EXERCISE DESCRIPTION: Up to and including the line with "The two are", copy the records below exactly from their first line.

[Excerpts from a dataset]
>>
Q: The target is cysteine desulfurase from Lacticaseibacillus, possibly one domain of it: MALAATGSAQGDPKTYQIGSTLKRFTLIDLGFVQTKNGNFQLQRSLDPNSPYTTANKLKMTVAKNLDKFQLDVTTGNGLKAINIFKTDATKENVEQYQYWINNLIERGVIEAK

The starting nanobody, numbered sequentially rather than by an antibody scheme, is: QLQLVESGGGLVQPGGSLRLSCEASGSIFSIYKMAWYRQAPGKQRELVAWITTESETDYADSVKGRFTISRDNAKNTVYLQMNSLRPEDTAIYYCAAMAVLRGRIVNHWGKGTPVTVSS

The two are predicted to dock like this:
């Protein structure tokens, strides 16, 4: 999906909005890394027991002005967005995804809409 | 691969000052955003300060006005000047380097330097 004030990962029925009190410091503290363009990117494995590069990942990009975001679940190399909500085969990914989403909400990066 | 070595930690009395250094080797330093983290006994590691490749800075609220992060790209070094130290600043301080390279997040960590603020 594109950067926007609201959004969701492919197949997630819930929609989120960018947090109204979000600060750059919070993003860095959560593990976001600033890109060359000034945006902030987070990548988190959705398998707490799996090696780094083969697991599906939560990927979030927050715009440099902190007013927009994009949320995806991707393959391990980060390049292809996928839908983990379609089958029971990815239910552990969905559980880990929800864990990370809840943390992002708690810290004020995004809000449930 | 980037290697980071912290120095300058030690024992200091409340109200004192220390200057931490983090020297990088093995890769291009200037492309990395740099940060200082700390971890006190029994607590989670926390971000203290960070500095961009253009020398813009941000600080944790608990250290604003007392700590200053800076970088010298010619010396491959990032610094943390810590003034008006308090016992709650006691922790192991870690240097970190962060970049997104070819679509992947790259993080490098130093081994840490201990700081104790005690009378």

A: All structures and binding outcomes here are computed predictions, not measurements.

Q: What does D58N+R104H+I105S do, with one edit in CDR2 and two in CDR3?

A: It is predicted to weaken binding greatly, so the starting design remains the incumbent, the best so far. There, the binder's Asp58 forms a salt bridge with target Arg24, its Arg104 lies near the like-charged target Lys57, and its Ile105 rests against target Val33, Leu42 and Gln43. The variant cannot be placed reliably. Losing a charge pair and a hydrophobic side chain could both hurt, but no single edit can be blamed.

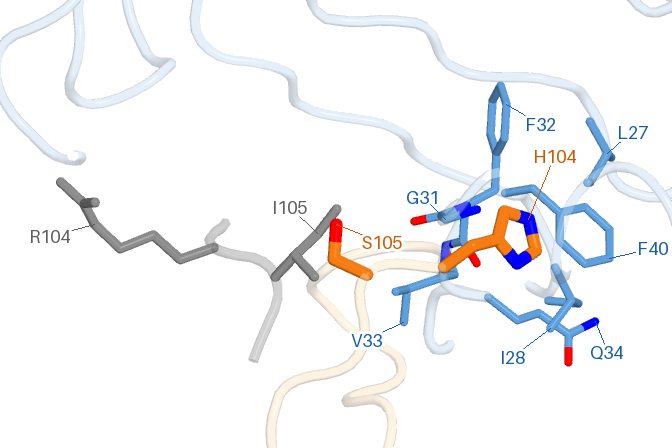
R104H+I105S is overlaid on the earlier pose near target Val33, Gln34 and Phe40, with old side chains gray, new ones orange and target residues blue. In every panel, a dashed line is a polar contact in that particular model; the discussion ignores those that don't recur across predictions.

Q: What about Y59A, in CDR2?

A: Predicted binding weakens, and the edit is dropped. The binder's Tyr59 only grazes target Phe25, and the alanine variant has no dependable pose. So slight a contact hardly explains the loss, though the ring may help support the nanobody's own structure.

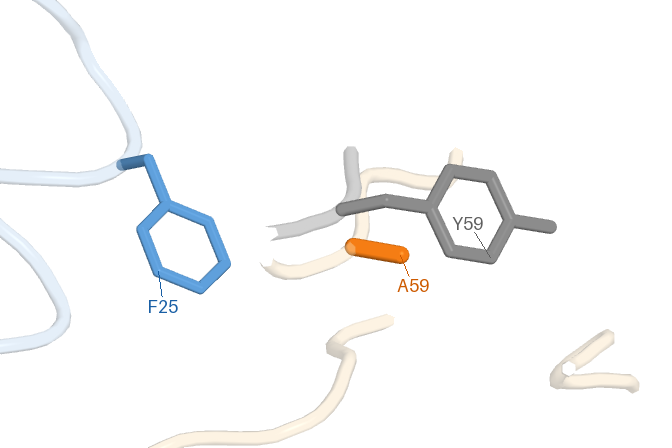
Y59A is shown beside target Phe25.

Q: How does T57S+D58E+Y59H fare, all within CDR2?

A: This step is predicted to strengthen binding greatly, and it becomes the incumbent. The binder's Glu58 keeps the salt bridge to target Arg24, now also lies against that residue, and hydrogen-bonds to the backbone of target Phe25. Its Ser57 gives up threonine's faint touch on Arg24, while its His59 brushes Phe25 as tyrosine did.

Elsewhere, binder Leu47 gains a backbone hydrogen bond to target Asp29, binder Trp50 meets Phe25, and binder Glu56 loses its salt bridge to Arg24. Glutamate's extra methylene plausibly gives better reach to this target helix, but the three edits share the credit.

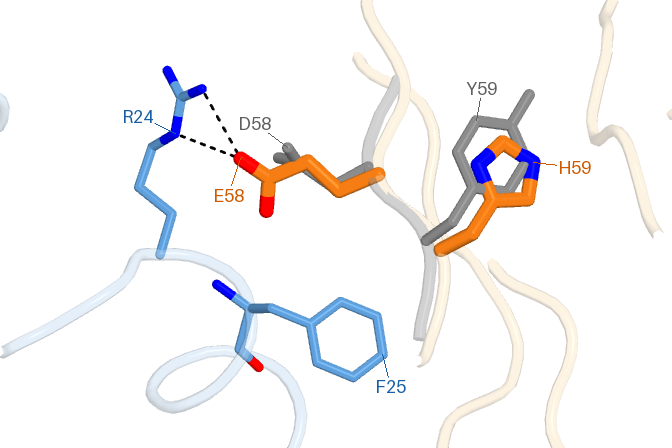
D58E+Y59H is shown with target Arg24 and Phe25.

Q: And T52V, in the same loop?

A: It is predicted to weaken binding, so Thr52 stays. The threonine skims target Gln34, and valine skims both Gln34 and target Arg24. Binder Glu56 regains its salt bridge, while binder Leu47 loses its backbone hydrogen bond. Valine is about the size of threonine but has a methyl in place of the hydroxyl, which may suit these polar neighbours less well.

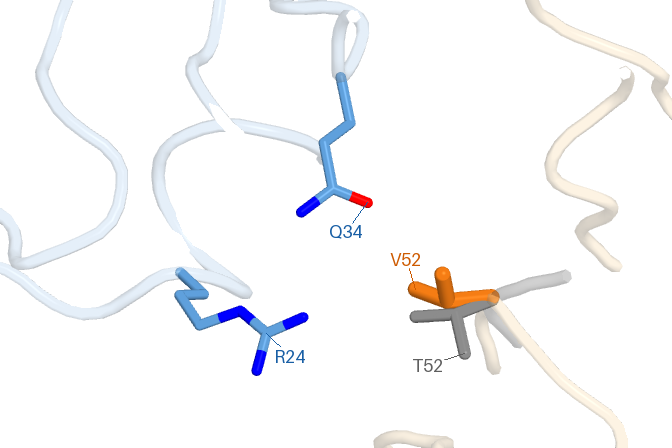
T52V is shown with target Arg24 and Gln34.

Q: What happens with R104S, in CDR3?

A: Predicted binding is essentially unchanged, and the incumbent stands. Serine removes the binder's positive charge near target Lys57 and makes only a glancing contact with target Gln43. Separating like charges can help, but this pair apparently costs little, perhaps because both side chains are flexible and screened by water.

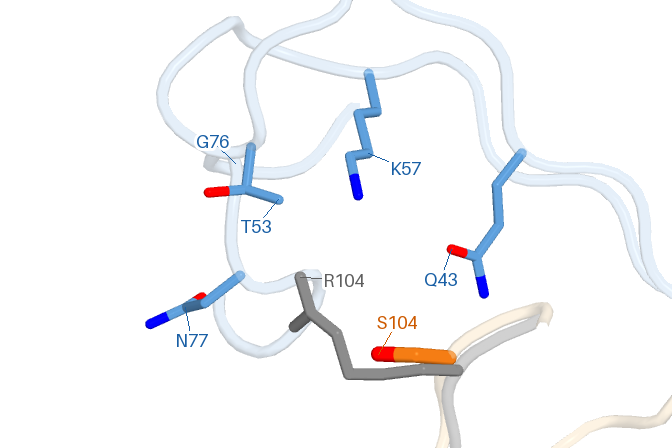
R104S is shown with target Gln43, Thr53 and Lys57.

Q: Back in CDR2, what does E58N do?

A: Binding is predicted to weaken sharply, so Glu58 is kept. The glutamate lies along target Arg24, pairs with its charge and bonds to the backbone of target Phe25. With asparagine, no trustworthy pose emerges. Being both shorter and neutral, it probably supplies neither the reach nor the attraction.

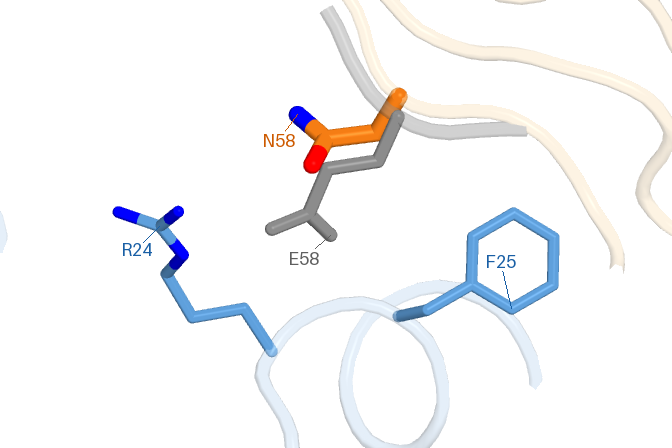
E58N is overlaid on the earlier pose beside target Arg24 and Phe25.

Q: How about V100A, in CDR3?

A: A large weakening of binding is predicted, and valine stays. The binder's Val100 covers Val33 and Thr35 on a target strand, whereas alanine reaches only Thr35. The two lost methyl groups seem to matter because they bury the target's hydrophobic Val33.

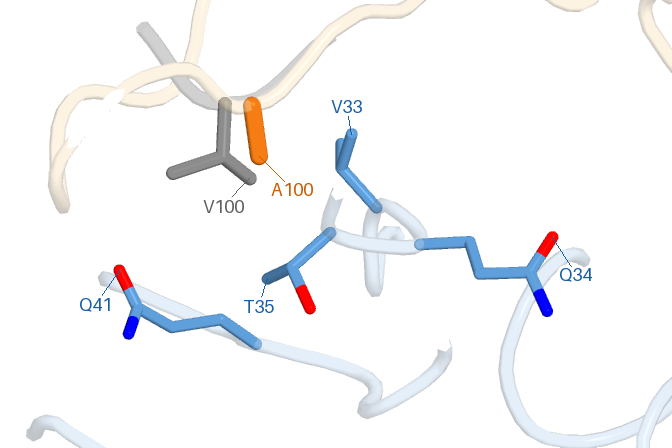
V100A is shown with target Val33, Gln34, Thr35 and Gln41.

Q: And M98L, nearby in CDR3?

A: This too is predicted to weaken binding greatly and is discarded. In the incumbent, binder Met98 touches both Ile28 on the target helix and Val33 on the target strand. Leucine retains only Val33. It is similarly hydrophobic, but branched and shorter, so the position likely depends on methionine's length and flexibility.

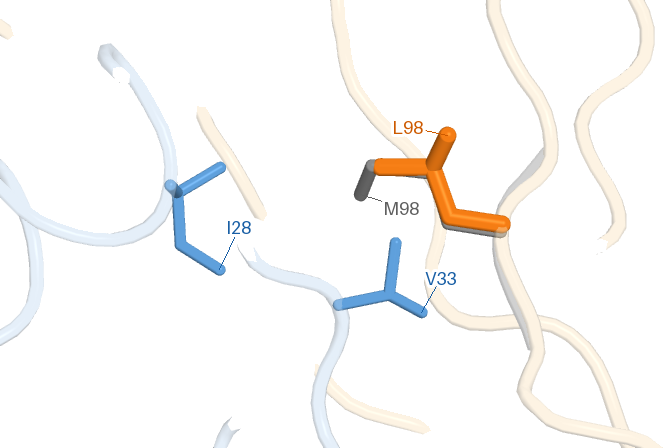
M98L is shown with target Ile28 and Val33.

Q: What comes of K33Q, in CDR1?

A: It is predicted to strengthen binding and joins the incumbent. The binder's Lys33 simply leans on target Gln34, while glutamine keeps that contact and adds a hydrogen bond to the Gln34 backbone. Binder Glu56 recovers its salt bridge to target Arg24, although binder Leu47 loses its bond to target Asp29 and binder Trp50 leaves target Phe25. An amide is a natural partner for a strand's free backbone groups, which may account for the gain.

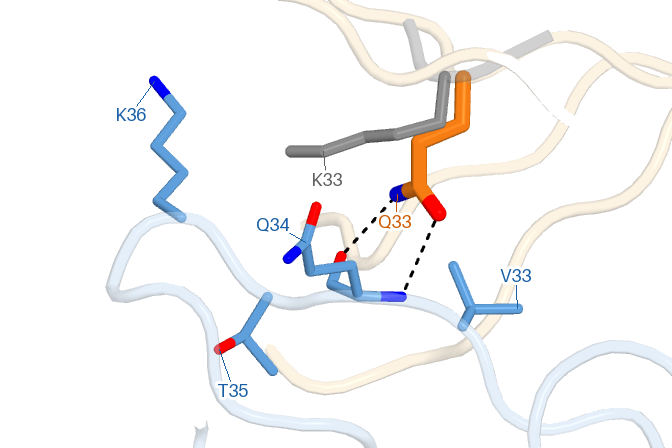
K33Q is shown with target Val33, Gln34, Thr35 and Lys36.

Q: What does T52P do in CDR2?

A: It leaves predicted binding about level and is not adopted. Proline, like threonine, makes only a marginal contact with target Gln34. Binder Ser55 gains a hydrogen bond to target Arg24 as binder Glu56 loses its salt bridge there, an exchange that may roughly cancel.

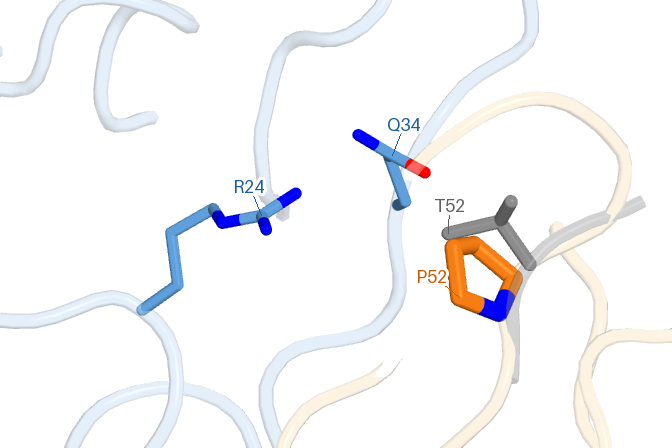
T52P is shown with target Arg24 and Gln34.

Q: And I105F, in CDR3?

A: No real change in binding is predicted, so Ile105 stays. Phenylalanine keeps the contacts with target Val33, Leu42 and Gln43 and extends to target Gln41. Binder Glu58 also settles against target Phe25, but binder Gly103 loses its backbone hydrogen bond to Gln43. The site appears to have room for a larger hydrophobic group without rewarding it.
<<
RESPONSE AREA:
Q: The target is cysteine desulfurase from Lacticaseibacillus, possibly one domain of it: MALAATGSAQGDPKTYQIGSTLKRFTLIDLGFVQTKNGNFQLQRSLDPNSPYTTANKLKMTVAKNLDKFQLDVTTGNGLKAINIFKTDATKENVEQYQYWINNLIERGVIEAK

The starting nanobody, numbered sequentially rather than by an antibody scheme, is: QLQLVESGGGLVQPGGSLRLSCEASGSIFSIYKMAWYRQAPGKQRELVAWITTESETDYADSVKGRFTISRDNAKNTVYLQMNSLRPEDTAIYYCAAMAVLRGRIVNHWGKGTPVTVSS

The two are predicted to dock like this:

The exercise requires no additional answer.